Des équipes autonomes
J’ai vu un fort sens de la hiérarchie. Les gens riches et éduqués ont une stature. Ils mènent la barque, ils sont “le Chef”. Les autres les paient ou les servent pour les influencer afin de faire avancer les choses. J’ai demandé à mes stagières de PSPO comment cela affecterait la promotion du servatn leadership et de l’autonomie des équipes. (Ils ont étudié la médecine et travaillent en tant que PO ou membres d’équipes Scrum dans une branche locale d’une entreprise américaine). À ma grande surprise, ils considèrent l’Agillté comme un mouvement révolutionnaire. Pour eux, les équipes autonomes ramènent le pouvoir dans les mains du peuple, comme c’était le cas avant que les français ne prennent le pouvoir. La formation leur fournissait les arguments nécessaires pour discuter le changement organisationnel et de l’autonomie des équipes dans leurs domaines. J’ai eu l’impression que l’autonomie des équipes est liée à la façon dont les tribus fonctionnaient dans les temps anciens. Le chef de tribu ne prenait pas de décisions, il était sage et était consulté pendant que les familles effectuaient des travaux pour atteindre des objectifs communs.
Conclusion
Des stagiaires heureux – photo Ivoire Formations
Ma première impression de la faisabilité de l’Agilité et Scrum en Côte d’Ivoire est très positive. Visiter ce pays pendant une seule semaine m’a fait sentir humble et reconnaissant. Les gens sont très amicaux, polyvalents et extrêmement motivés. En général, les gens ont un état d’esprit expérimental et Agile.

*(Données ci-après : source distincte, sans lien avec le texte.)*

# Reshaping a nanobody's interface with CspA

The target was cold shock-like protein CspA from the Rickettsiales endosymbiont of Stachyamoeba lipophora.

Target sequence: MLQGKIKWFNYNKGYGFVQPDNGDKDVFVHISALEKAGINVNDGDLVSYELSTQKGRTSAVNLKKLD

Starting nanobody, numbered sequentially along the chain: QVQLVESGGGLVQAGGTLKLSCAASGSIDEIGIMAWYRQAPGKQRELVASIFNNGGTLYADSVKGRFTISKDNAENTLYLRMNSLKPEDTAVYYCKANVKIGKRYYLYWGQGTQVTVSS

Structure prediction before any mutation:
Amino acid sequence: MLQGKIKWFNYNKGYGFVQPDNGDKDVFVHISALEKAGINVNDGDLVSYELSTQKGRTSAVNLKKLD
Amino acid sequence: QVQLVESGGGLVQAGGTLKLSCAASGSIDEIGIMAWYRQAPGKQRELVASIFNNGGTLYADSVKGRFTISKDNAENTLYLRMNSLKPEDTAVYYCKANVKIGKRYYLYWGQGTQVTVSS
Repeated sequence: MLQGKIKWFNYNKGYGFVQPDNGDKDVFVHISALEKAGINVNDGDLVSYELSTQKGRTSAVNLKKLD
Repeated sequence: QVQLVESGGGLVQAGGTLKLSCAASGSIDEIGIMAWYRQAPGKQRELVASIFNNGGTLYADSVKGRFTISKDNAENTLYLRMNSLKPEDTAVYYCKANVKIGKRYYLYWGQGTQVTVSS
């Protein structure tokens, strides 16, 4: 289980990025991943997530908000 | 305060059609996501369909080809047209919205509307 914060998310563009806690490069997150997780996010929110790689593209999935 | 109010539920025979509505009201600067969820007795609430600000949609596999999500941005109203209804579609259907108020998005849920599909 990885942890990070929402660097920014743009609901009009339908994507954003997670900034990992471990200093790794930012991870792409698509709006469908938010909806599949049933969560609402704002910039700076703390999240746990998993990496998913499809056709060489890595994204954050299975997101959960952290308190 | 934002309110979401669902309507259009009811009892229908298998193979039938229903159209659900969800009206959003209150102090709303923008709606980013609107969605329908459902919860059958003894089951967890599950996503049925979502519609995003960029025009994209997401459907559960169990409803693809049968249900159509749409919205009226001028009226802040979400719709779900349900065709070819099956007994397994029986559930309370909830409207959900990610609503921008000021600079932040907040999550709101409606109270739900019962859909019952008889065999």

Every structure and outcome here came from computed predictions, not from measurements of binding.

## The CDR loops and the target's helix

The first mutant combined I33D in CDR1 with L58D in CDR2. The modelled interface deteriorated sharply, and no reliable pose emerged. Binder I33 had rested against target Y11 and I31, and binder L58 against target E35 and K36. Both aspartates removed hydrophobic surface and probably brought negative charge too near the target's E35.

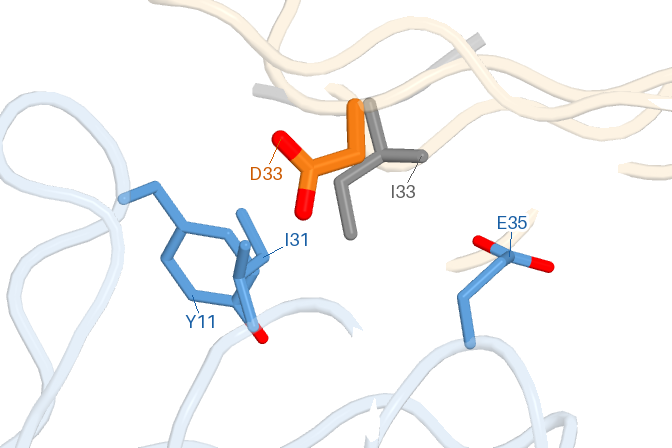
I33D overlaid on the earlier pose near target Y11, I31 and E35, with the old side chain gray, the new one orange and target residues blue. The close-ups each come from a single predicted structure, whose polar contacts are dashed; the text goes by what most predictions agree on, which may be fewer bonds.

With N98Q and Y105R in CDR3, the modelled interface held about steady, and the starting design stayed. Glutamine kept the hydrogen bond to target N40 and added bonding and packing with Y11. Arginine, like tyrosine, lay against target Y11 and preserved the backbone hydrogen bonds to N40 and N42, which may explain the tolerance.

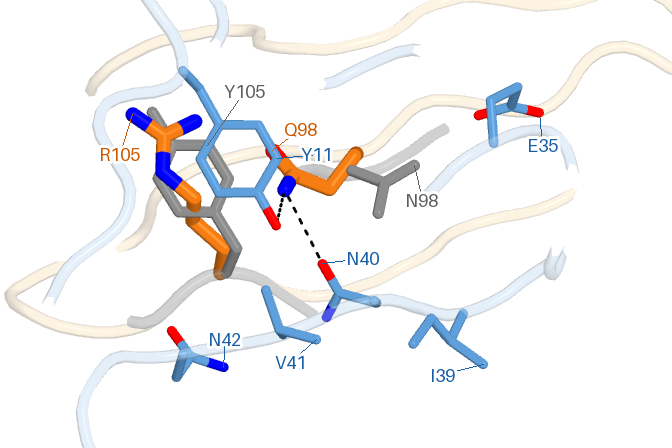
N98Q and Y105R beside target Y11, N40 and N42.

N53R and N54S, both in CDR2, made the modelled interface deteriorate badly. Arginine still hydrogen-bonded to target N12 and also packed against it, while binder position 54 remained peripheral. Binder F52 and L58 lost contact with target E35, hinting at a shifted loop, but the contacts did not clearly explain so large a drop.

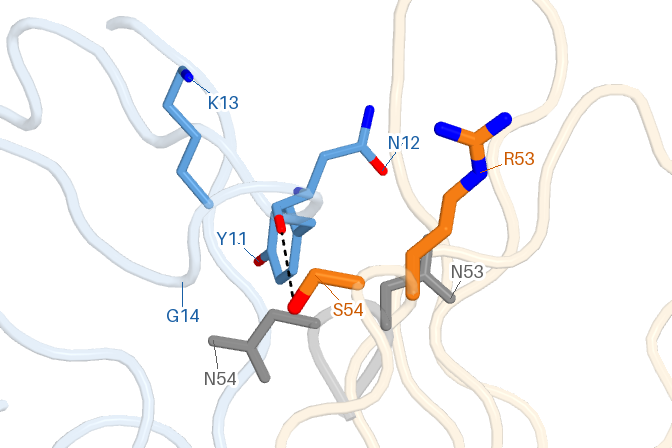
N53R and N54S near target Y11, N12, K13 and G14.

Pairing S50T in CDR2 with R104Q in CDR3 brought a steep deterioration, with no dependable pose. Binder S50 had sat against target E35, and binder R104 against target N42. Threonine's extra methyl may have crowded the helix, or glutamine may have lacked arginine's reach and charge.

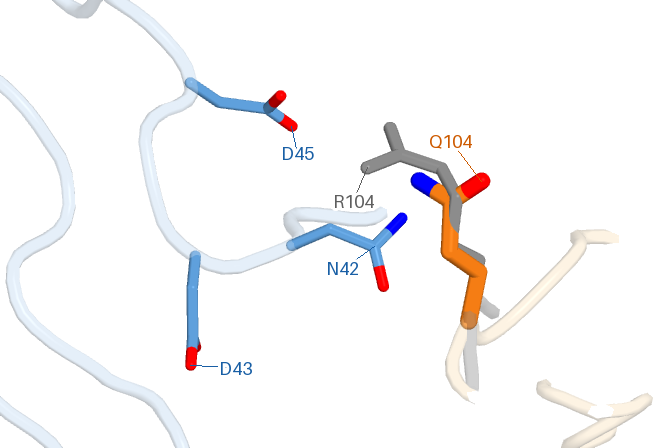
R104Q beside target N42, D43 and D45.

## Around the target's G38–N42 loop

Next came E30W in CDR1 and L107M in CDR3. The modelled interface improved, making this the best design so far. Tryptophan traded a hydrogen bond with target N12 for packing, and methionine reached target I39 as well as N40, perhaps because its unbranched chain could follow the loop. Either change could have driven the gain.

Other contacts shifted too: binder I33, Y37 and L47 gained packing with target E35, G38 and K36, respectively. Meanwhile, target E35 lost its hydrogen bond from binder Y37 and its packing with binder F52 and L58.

Ce pays a beaucoup de potentiel et nous pouvons l’aider par une bonne formation Scrum afin qu’il puisse créer des environnements sûrs dans lesquels les gens peuvent empiriquement accomplir leur travail. L’autonomisation des équipes et le repositionnement du rôle des managers en tant que servant-leaders sont essentiels. (Ce qui ne semble pas très différent des défis auxquels nous sommes confrontés en Europe).